[RECORDS SUPPLIED Boundary: Start]

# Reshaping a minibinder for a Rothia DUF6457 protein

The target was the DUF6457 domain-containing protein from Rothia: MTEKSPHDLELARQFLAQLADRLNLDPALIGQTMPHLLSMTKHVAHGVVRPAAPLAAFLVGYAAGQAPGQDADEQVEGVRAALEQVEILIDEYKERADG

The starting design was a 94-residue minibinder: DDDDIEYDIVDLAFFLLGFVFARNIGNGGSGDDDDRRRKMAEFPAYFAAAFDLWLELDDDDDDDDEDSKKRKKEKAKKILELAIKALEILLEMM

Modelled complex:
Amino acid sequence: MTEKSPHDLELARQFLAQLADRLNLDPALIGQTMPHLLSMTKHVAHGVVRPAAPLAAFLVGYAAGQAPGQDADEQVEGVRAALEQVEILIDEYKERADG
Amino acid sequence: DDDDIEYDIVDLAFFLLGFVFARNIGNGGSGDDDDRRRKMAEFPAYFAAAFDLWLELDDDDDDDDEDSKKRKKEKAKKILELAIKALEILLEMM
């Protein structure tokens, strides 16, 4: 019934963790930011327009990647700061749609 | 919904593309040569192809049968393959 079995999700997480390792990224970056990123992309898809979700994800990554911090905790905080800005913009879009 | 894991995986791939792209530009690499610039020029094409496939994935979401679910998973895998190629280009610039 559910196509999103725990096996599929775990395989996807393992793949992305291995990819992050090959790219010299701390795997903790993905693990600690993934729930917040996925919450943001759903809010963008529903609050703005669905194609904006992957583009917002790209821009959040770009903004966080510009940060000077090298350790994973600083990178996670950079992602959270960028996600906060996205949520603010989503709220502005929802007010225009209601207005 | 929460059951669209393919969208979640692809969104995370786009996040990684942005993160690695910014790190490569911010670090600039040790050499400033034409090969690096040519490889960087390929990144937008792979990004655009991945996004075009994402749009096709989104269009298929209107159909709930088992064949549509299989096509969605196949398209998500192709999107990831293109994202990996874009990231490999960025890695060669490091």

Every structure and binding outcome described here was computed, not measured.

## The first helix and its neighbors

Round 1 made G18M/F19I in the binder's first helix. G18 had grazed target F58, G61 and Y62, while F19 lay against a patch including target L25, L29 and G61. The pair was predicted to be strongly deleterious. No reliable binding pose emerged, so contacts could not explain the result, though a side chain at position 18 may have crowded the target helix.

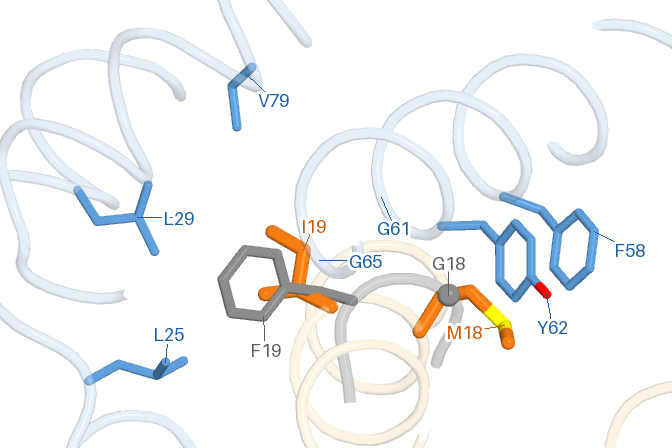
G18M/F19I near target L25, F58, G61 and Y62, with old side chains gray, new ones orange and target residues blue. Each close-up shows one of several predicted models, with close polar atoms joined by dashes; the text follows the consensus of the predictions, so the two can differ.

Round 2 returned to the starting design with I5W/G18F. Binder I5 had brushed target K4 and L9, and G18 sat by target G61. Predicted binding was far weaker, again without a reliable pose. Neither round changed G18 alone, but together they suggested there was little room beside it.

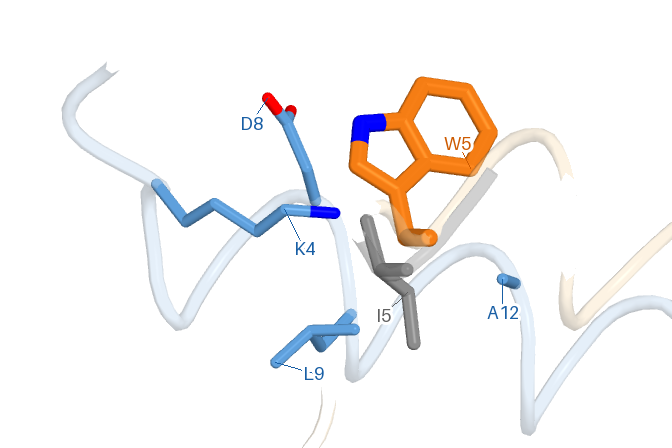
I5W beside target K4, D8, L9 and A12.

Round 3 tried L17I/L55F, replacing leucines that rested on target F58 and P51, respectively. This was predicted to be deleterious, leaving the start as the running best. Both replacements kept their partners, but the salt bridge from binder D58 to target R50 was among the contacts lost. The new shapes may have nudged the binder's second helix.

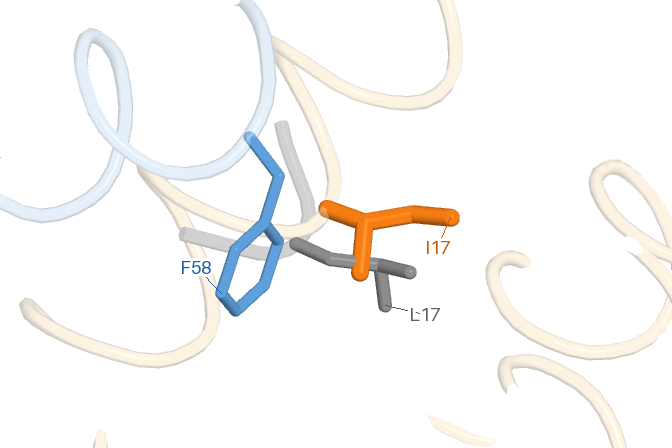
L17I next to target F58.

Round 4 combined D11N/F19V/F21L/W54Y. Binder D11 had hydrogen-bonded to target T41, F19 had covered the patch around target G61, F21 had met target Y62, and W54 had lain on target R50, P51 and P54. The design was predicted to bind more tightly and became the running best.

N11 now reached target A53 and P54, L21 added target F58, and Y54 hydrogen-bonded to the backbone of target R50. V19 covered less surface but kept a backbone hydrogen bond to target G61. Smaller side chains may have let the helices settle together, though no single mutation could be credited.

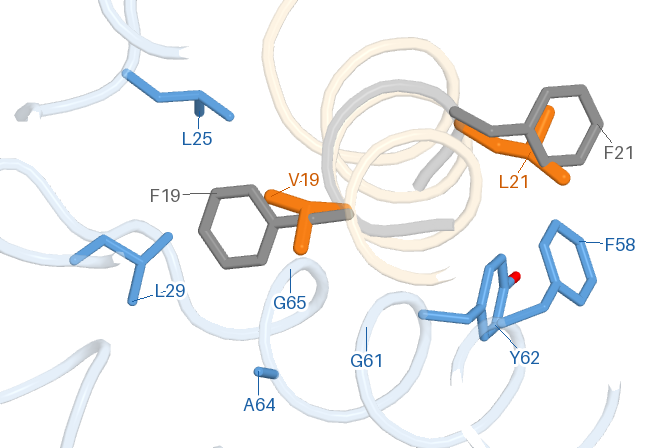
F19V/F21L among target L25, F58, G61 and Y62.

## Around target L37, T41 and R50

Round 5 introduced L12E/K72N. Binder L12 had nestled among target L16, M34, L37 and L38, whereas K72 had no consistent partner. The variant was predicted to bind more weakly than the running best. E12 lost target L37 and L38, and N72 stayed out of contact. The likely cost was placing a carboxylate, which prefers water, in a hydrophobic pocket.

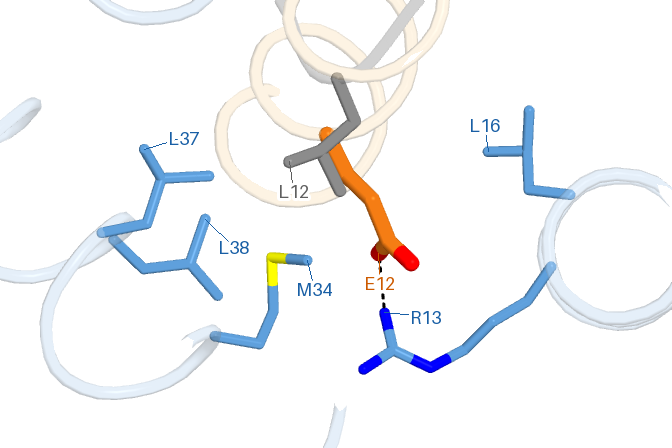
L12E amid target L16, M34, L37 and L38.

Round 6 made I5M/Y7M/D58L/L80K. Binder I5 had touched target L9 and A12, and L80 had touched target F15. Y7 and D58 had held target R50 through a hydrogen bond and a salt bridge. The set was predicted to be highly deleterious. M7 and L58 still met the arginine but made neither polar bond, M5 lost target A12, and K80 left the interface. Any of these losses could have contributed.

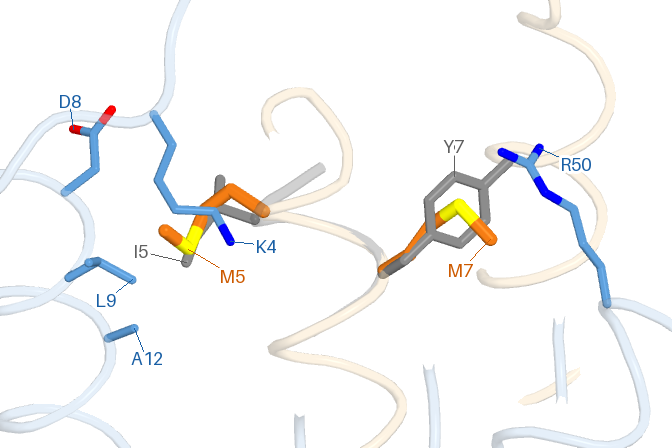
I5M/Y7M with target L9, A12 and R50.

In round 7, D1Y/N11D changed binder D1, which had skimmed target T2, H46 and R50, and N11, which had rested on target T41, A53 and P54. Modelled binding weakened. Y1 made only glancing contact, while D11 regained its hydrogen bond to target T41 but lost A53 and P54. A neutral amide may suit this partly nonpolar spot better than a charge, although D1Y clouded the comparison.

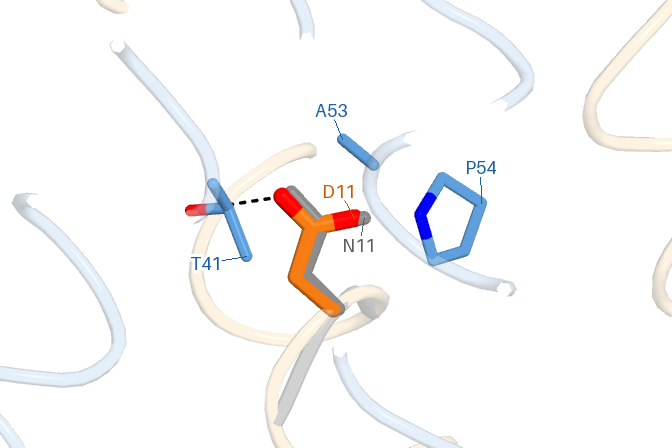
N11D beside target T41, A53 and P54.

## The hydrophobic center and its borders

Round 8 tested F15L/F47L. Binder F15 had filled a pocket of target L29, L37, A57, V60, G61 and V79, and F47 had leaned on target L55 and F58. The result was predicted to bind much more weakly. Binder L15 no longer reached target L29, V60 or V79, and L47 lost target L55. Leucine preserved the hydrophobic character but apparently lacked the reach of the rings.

[RECORDS SUPPLIED Boundary: End]

- [ACTIVITY] Filter the entries above down to the lines that contain "chains".

- [SOLUTION TO THIS TASK]
G18M/F19I near target L25, F58, G61 and Y62, with old side chains gray, new ones orange and target residues blue. Each close-up shows one of several predicted models, with close polar atoms joined by dashes; the text follows the consensus of the predictions, so the two can differ.
N11 now reached target A53 and P54, L21 added target F58, and Y54 hydrogen-bonded to the backbone of target R50. V19 covered less surface but kept a backbone hydrogen bond to target G61. Smaller side chains may have let the helices settle together, though no single mutation could be credited.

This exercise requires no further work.